Christopher Hitchens had a good little article in the February issue of Vanity Fair, "Vidal Loco," about how the quality of Gore Vidal's writing and public statements has fallen off since 9/11. It's an interesting article, and I have to agree with Hitchens. I have been a fan of Vidal's writing since high school, so it pains me to admit this. I think Vidal's best essays are nothing short of brilliant, and his best novels are witty and sharp. He is, as Hitchens says, the 20th century's Oscar Wilde.
I would actually say that Vidal starting losing the plot slightly before 9/11, when he starting corresponding with Timothy McVeigh, the Oklahoma City bomber. McVeigh wrote to Vidal from jail, sensing that he had found someone who shared some of his anti-government views. Now, most people would have said, "I don't want to have anything to do with this nutjob." But not Vidal. For whatever reason, his ego was stroked, and he wrote back, starting a correspondence between the two men. Vidal has never condemned McVeigh's actions. There's a difference between being a patriot and being a terrorist, but Vidal chose not to see it.

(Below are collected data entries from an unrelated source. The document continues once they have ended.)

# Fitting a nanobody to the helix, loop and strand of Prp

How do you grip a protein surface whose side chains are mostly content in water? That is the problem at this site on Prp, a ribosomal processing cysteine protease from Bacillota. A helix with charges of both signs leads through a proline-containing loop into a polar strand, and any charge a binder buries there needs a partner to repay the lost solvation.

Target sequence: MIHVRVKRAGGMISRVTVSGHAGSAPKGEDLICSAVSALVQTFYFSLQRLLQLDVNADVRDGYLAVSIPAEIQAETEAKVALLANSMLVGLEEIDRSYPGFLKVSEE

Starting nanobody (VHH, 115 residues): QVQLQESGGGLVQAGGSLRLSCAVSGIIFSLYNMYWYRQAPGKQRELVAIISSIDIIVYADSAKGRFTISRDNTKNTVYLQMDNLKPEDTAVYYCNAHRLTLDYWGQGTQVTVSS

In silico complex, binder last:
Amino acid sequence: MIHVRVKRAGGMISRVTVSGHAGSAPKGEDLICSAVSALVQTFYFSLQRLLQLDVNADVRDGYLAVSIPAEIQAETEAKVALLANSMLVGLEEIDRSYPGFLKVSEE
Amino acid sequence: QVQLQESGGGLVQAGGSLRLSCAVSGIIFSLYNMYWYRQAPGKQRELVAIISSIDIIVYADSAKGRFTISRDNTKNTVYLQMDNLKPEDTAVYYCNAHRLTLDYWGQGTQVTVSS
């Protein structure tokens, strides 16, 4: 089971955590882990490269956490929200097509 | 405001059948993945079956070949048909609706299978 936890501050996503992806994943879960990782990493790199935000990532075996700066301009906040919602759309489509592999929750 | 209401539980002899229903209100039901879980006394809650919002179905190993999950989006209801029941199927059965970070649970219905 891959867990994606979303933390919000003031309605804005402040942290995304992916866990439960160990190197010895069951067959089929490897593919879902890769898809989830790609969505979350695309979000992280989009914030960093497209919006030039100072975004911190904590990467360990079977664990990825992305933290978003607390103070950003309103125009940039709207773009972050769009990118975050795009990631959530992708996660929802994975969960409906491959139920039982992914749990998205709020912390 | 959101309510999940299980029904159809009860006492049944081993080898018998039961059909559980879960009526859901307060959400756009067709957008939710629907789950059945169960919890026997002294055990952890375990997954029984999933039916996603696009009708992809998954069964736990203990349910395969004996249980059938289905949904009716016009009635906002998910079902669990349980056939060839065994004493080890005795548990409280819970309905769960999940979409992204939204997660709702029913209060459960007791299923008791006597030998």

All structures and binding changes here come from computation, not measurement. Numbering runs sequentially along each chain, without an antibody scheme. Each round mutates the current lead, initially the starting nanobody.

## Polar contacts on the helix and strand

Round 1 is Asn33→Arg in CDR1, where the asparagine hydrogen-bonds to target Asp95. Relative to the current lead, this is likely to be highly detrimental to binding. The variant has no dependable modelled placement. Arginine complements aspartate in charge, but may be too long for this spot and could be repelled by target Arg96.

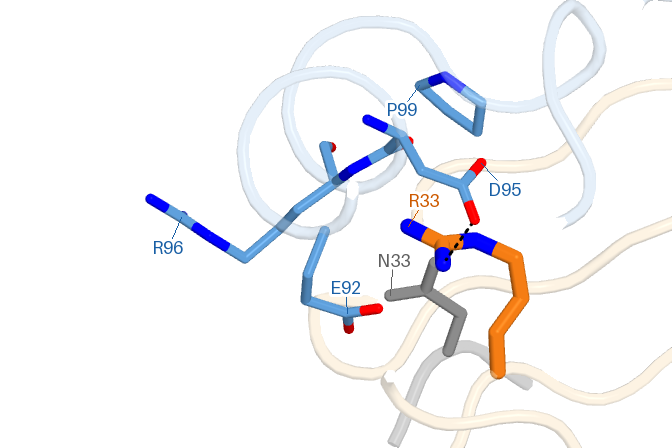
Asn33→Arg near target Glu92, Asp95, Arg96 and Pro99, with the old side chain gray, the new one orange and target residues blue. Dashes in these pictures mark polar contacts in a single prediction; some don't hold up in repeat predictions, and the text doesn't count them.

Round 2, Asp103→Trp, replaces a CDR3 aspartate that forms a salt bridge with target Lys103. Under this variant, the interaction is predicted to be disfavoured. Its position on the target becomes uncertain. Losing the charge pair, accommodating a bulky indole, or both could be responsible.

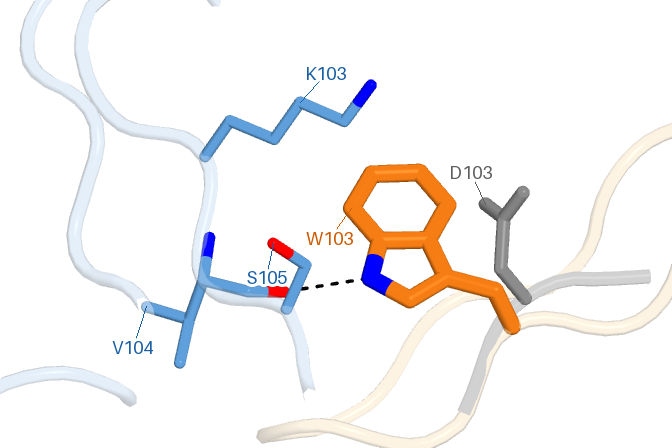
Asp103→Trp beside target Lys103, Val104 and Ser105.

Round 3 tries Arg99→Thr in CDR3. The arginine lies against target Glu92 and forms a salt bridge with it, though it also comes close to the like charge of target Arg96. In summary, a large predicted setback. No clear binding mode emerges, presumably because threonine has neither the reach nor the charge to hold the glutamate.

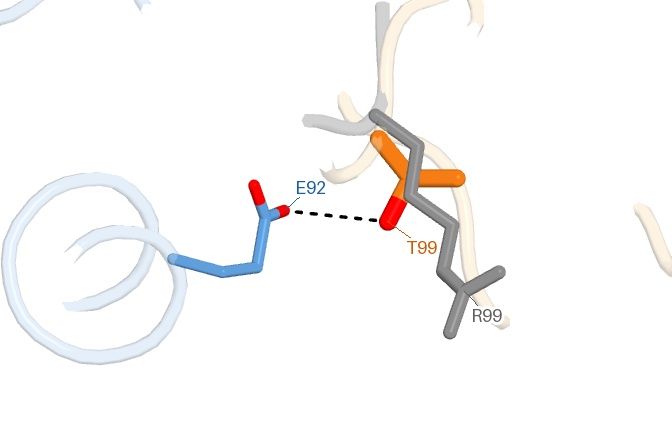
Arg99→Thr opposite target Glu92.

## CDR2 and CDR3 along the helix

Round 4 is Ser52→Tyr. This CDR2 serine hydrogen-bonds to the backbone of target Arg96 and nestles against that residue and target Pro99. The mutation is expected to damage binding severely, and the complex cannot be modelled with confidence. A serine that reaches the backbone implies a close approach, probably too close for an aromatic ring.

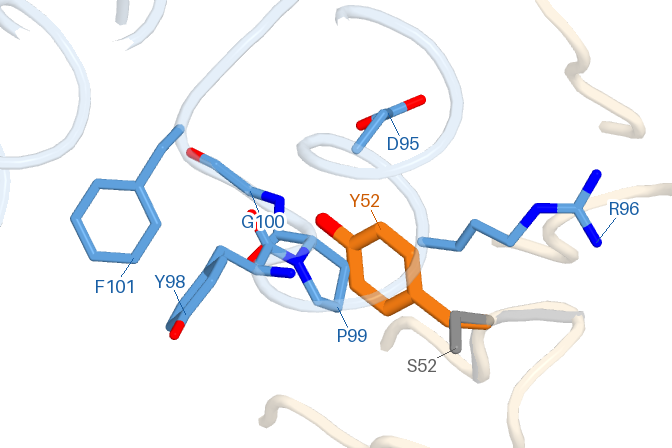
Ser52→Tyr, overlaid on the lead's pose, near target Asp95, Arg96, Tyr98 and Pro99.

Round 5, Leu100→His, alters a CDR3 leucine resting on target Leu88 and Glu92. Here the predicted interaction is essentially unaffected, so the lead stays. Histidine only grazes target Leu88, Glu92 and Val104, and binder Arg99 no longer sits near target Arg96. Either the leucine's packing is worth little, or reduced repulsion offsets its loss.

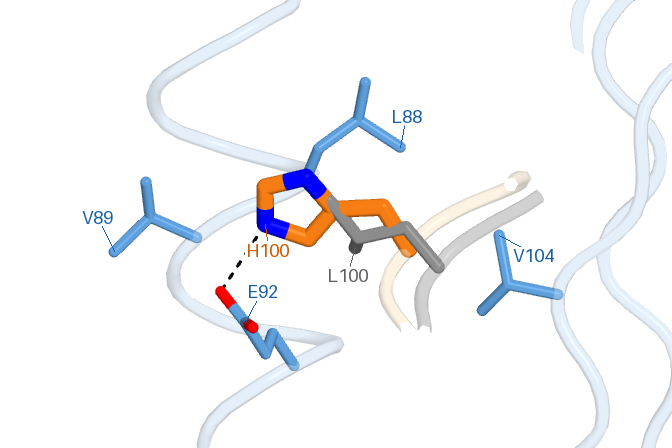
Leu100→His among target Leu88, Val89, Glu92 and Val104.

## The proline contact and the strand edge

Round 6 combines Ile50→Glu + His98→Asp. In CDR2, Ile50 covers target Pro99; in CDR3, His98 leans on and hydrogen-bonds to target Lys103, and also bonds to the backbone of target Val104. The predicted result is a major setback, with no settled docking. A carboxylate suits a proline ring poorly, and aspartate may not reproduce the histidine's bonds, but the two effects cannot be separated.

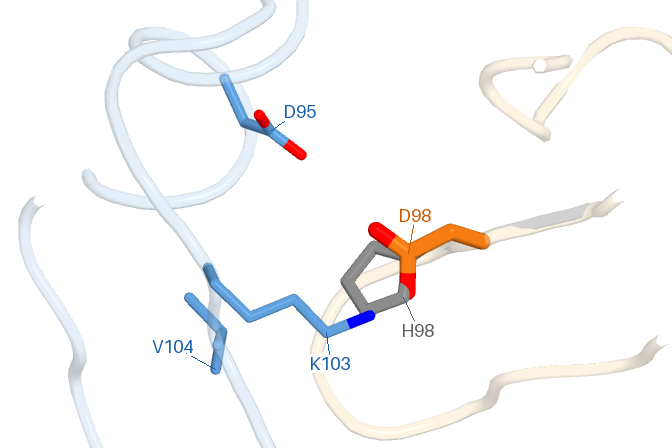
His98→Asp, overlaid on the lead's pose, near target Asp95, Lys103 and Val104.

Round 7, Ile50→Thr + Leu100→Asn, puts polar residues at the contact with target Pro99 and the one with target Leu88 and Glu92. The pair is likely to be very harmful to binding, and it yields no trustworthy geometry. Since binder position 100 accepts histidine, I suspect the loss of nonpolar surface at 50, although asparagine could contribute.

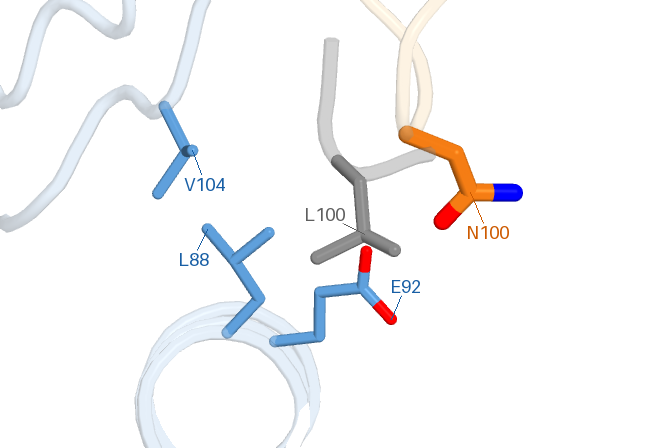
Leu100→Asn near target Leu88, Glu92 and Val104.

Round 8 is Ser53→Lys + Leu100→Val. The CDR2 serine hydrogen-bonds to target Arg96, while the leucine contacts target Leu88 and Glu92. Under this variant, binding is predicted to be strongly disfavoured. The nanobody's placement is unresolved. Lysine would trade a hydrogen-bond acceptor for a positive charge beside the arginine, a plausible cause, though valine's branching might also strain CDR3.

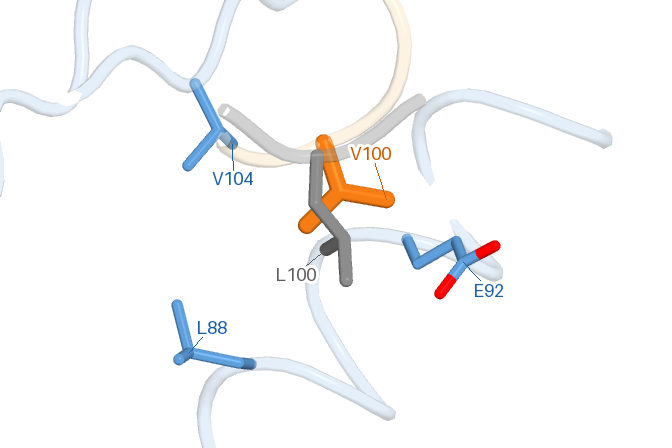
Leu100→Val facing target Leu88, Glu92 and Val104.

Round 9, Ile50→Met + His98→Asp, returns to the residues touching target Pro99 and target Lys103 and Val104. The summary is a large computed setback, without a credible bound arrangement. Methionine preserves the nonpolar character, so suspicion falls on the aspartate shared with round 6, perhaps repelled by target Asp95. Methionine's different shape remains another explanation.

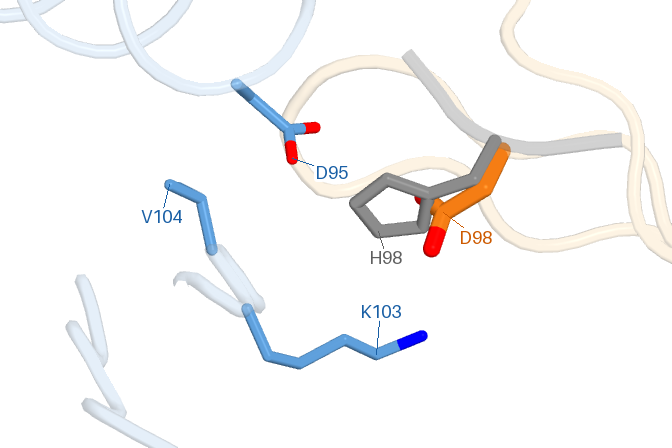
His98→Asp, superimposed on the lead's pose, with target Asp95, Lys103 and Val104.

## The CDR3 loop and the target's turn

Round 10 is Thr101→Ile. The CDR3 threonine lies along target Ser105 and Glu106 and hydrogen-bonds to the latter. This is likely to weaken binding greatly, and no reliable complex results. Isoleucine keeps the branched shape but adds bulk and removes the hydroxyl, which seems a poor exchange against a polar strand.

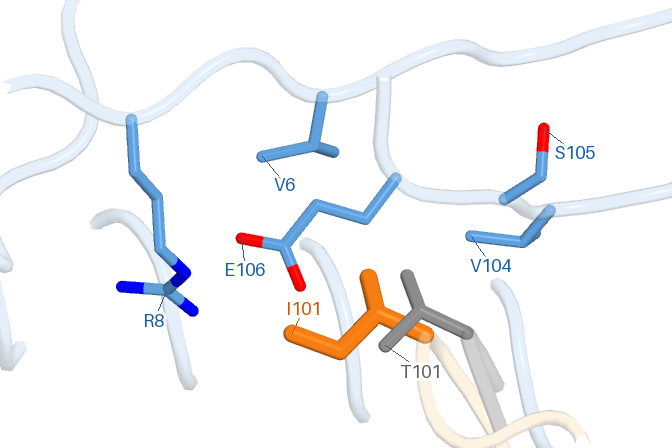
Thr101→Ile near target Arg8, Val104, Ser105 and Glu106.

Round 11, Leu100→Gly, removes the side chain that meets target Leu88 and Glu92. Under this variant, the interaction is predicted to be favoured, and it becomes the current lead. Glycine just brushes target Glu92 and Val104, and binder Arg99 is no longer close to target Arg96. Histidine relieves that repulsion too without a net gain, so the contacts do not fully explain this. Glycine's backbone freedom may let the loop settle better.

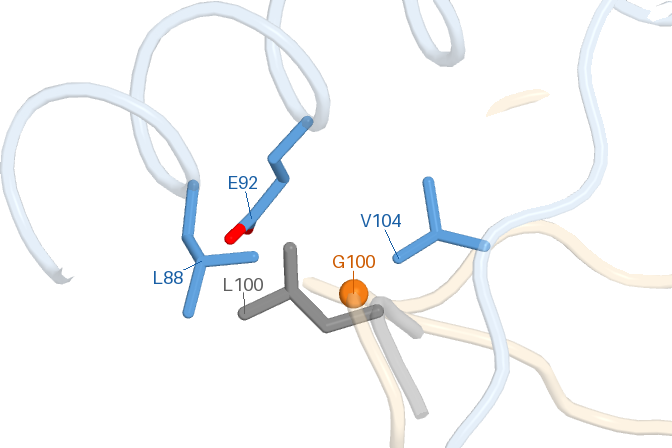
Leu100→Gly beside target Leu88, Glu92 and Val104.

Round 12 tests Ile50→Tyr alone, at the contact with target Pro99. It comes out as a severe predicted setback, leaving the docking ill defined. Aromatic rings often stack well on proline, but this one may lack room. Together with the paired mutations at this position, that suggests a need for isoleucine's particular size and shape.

In a crotchety interview with Johann Hari of the London Independent, Vidal rants and raves about many things, but one thing he pointedly does not do is place any judgement on McVeigh's murderous actions. Vidal says that McVeigh was "too sane for his place and time." He goes on to call McVeigh "a noble boy." Hari tries to prod Vidal, asking if McVeigh showed a callous disregard for human life. Vidal's response, "So did Patton! So did Eisenhower! Everybody's rather careless about it once you start getting involved in wars." But McVeigh's act was committed in peacetime, against his fellow American citizens. Even if it were committed in wartime, it would be a war crime. Hari then asks Vidal if there were more people like McVeigh, would that be a good thing? "It strikes me as a perfect nightmare. Of course I don't want more people like McVeigh." Hari then writes: "I don't understand. I try again and again to tug him back and get him to say whether this means he thinks McVeigh was wrong to plant the bomb. He won't. Finally, he jeers: 'You are trying my patience.'" How sad that this great thinker is unable to see a monstrous act for what it truly was.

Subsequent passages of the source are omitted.